I started to reclaim myself not by doing more, but by allowing: my own experience, the changes in my psyche, and the slow, almost imperceptible return of trust in my own perceptions. I began to reweave the threads of my life, integrating what I had lost with what I was discovering. Over time, the fear and disorientation softened. My connection to my family, my work, and the natural rhythms of life returned with a new depth and clarity. The underworld had not destroyed me; it had reconfigured me. I emerged with a clearer sense of the limits of control, the necessity of boundaries, and the power of story to illuminate paths when logic and technique fall short.

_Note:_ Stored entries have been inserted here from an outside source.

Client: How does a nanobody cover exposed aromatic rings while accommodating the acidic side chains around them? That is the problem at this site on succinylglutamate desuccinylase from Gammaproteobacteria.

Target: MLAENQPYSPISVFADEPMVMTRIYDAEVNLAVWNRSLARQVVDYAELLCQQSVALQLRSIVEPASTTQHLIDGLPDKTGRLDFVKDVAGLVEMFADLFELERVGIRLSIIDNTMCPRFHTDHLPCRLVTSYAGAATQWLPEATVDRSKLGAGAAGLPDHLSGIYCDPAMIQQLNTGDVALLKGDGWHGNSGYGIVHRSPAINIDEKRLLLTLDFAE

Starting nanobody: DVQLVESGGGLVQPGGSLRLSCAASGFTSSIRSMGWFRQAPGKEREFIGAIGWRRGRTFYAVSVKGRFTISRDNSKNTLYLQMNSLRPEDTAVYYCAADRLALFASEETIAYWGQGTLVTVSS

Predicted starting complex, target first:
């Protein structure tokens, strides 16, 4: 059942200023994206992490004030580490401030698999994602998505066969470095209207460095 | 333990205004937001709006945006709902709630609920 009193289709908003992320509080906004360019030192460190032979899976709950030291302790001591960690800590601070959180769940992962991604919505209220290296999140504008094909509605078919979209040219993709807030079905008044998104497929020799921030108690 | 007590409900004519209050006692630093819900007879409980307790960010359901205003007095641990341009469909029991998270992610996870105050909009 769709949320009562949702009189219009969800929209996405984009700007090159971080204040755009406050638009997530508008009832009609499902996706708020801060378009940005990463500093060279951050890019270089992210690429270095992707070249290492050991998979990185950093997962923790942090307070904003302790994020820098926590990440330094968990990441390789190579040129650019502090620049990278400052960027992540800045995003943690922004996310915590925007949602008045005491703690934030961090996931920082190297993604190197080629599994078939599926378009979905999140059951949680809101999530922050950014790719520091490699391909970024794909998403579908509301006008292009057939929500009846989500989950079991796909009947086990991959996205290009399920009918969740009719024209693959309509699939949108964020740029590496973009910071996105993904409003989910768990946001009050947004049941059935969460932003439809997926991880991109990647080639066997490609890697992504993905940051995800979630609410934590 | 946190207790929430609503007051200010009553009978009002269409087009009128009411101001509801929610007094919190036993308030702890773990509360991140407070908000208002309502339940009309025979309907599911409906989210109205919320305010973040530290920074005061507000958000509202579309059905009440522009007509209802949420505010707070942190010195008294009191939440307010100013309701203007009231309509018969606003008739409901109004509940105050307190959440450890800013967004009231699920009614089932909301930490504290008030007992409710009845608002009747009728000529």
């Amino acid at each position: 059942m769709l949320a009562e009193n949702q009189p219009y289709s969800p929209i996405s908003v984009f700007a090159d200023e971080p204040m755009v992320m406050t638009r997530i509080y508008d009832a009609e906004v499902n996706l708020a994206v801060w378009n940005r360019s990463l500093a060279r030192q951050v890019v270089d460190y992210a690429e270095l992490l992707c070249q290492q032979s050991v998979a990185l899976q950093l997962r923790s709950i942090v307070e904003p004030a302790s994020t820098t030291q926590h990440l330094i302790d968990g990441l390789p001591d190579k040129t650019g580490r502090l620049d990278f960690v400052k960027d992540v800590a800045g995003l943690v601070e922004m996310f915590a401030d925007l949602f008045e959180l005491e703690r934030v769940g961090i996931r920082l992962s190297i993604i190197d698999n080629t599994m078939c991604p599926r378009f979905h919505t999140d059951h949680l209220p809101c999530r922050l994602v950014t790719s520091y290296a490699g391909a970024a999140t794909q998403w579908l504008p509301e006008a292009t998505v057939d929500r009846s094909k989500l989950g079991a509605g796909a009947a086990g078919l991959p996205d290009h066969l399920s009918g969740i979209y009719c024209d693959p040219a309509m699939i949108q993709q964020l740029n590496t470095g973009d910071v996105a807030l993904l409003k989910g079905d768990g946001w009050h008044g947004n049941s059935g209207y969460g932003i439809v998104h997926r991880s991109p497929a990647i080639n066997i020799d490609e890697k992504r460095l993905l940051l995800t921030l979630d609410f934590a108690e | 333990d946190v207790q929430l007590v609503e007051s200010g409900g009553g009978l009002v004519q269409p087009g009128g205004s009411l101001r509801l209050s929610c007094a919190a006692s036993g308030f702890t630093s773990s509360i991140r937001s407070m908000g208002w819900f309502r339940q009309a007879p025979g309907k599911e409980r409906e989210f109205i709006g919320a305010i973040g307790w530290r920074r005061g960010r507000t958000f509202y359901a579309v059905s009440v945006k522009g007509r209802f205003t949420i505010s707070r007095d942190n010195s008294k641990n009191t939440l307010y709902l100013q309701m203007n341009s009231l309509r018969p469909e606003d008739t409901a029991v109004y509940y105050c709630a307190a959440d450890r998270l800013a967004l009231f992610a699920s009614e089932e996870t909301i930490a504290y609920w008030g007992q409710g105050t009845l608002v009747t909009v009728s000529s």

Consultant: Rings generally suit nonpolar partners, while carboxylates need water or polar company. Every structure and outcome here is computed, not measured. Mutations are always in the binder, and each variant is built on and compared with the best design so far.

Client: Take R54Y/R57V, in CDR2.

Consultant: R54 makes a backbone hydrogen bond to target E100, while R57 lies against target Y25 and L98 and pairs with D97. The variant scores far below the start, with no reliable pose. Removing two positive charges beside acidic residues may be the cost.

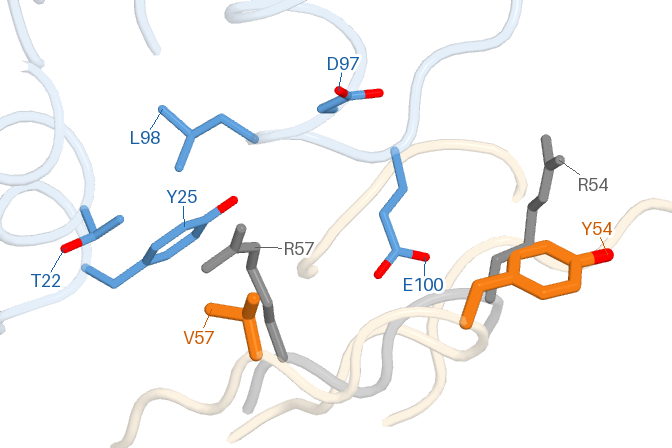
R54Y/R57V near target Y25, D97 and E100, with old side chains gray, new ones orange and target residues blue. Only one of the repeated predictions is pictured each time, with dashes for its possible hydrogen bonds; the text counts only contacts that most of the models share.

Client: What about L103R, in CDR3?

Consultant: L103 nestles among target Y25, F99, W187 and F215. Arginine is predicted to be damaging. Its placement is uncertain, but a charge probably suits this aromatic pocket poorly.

From that place of integration, my work and life began to expand in unexpected ways. I was no longer just a therapist walking beside others—I had become someone who had truly traversed darkness, who could hold it, witness it, and honor the resilience that rises from it. What once felt like ruin became a crucible for understanding, compassion, and profound transformation. From this place, I made a conscious vow: to bring into my work the practices and perspectives that had genuinely sustained me—the attention to story, the guidance of the imaginal, the courage to meet darkness with curiosity and presence—rather than relying solely on a framework that could not hold the fullness of human suffering. My aim became to help others navigate their own underworlds, not by forcing solutions, but by illuminating the paths that transformation, meaning, and resilience can take. I wanted my work to honor the complexity of life’s trials, to hold the space where suffering is seen and met, and to offer the maps that the medical model alone could not provide.